[Problem requirements] If a line in the records contains the string "also", show that line.
===== Provided records
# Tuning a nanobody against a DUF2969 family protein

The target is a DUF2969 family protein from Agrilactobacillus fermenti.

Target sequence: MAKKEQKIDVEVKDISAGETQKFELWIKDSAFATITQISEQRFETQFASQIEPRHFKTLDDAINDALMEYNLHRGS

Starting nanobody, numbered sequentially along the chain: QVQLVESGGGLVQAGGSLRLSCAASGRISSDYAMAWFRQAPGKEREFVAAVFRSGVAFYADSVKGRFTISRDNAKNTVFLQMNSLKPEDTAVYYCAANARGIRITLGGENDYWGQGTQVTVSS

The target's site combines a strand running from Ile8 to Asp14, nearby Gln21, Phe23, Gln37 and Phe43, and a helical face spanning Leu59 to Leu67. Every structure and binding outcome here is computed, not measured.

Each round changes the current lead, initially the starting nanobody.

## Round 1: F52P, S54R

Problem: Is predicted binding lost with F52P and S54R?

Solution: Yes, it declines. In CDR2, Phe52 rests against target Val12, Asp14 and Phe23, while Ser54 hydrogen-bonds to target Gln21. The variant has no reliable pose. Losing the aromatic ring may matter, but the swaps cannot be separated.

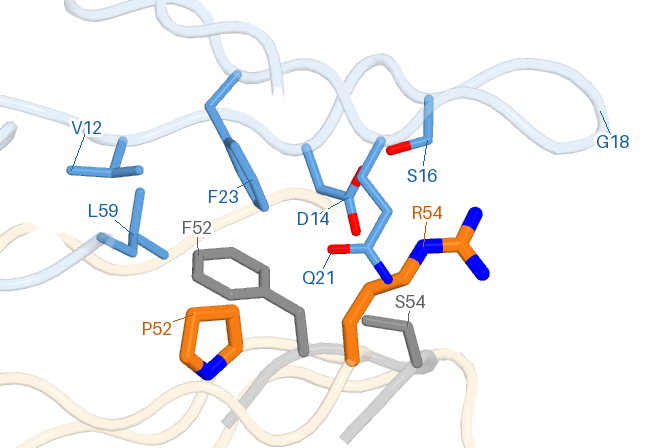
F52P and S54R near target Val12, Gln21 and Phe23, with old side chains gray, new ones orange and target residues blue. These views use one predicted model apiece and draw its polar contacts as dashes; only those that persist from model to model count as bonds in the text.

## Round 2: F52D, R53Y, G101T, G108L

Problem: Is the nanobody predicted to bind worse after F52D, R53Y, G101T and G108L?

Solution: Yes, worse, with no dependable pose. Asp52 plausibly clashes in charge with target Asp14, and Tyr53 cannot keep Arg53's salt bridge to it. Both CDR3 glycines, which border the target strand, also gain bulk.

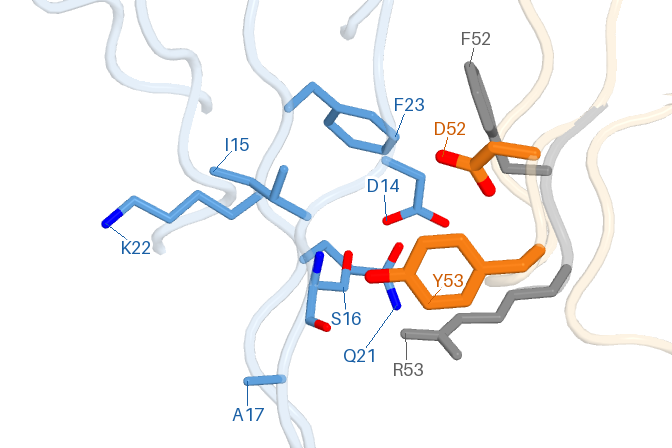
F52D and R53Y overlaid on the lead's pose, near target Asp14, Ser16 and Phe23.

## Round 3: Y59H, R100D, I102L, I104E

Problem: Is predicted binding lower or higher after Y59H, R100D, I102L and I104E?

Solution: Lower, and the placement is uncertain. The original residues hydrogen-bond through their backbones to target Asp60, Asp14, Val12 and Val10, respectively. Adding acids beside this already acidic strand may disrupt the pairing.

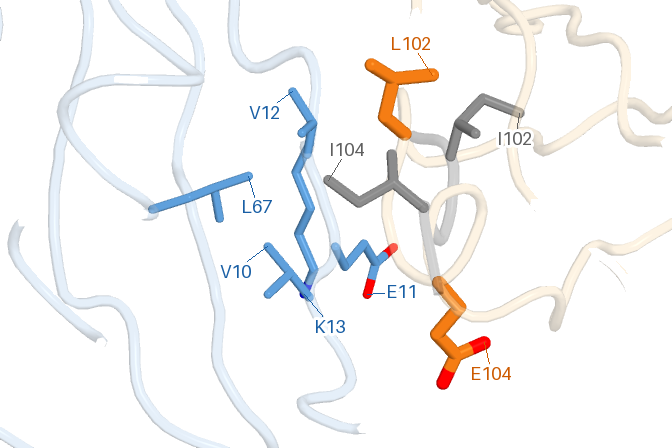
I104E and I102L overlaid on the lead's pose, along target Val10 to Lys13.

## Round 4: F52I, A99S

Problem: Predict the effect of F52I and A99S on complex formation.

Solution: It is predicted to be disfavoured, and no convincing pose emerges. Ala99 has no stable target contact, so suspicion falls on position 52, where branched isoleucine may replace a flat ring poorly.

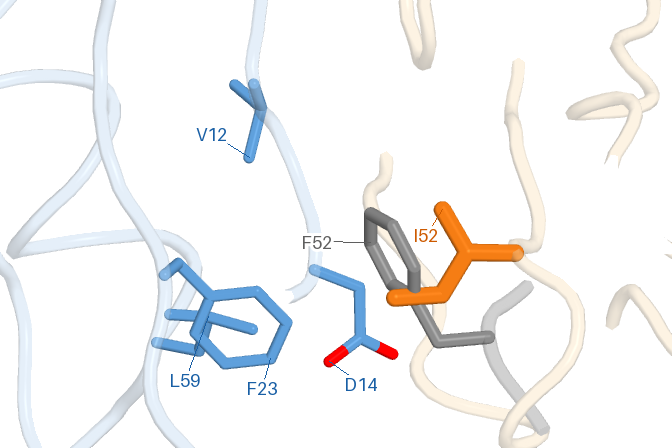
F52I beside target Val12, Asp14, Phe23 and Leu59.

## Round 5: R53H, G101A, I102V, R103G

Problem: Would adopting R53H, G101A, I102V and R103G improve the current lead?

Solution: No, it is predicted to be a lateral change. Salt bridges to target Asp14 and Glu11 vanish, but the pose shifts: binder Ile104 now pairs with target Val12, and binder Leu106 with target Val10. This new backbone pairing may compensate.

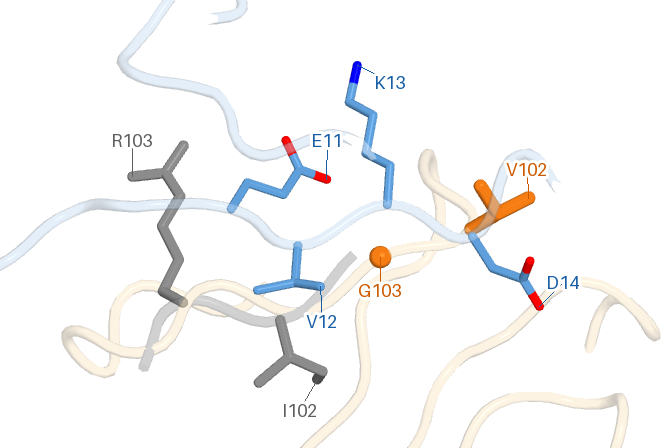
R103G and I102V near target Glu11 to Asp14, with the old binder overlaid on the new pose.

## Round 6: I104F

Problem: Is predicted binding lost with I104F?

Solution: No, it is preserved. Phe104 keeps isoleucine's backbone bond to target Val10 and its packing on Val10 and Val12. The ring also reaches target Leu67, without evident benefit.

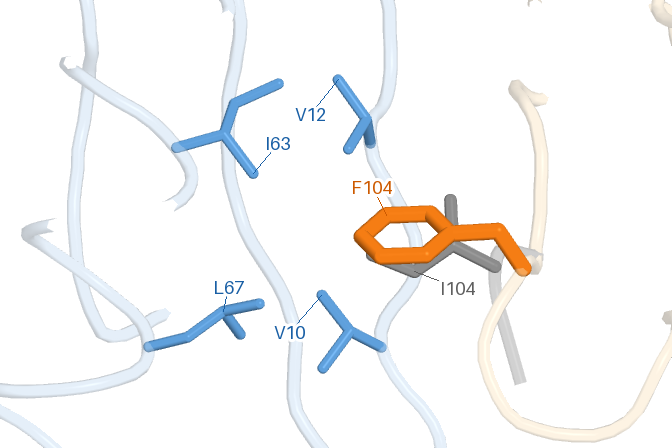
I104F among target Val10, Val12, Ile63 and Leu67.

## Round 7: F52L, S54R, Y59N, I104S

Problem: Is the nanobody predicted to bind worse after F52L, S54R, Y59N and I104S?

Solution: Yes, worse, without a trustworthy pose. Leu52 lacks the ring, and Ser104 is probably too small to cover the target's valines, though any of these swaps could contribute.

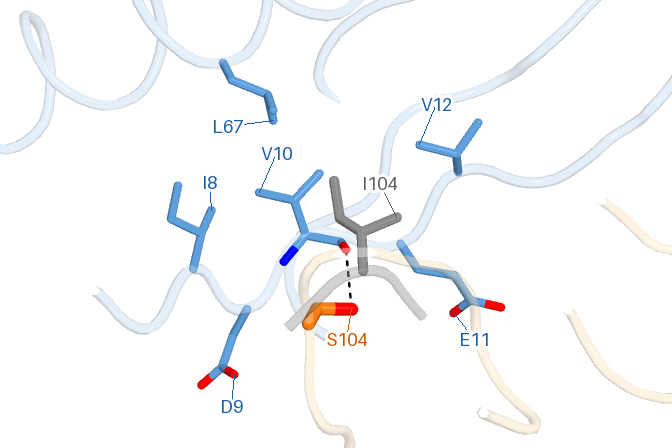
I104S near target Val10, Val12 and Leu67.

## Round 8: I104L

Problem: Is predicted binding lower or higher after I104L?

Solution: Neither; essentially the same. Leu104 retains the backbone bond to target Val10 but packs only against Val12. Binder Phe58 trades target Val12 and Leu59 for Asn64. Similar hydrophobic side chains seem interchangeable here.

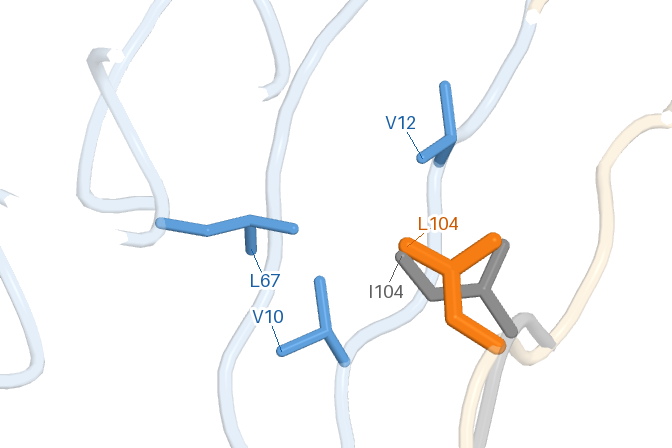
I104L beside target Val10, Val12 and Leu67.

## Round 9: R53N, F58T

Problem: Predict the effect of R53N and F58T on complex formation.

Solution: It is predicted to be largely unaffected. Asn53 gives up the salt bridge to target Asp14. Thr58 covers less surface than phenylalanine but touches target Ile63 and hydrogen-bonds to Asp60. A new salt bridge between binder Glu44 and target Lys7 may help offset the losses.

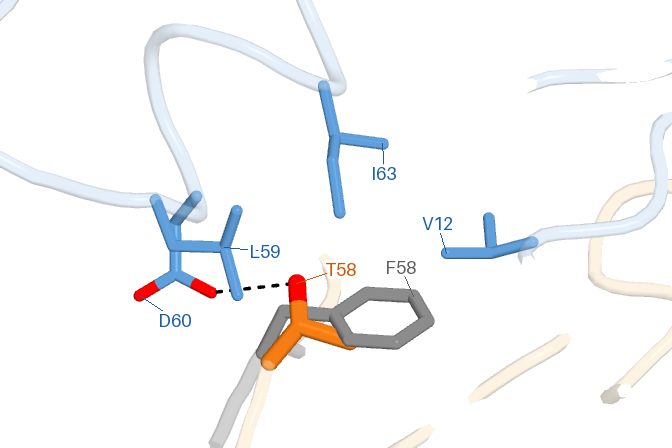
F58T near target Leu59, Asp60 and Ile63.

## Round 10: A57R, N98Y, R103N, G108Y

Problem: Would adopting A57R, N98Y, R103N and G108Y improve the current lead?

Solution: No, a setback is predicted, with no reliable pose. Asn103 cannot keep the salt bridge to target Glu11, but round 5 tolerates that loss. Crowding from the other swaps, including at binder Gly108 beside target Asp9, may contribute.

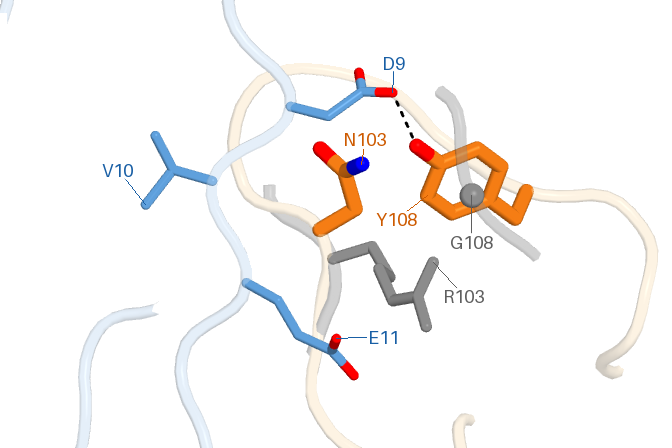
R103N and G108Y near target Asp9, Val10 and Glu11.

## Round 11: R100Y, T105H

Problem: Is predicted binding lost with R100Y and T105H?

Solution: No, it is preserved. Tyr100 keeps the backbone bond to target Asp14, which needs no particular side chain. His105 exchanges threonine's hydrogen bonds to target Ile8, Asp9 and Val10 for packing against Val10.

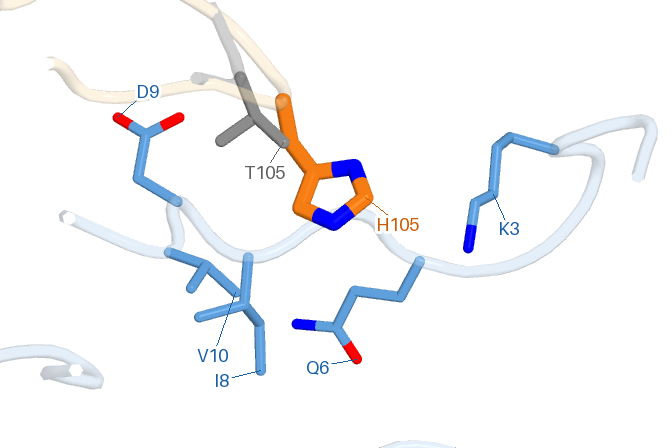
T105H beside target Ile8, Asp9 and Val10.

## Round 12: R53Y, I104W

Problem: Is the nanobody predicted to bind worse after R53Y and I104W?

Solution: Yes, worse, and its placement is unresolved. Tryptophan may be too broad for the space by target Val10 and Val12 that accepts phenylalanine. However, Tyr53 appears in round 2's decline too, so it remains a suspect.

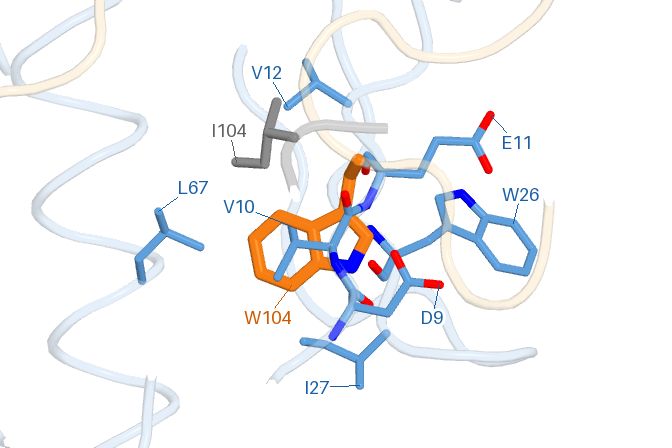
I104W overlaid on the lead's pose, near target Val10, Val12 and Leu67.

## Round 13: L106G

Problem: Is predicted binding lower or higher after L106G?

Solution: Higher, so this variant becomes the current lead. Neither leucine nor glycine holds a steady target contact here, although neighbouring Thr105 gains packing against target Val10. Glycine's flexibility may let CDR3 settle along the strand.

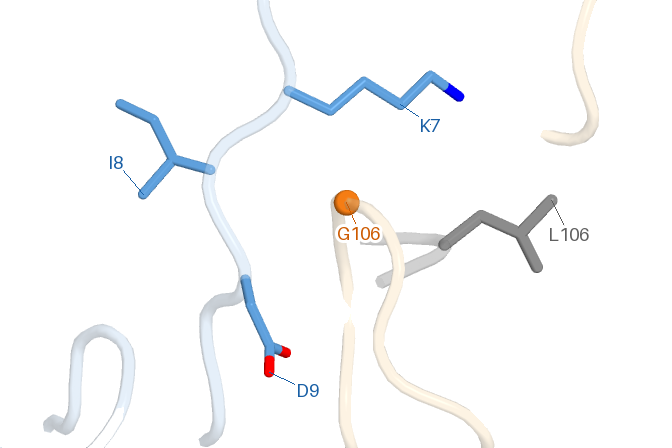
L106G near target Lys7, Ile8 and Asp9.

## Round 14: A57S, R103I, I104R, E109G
==========
[Result for this exercise]
Solution: Yes, worse, with no dependable pose. Asp52 plausibly clashes in charge with target Asp14, and Tyr53 cannot keep Arg53's salt bridge to it. Both CDR3 glycines, which border the target strand, also gain bulk.
Solution: No, it is preserved. Phe104 keeps isoleucine's backbone bond to target Val10 and its packing on Val10 and Val12. The ring also reaches target Leu67, without evident benefit.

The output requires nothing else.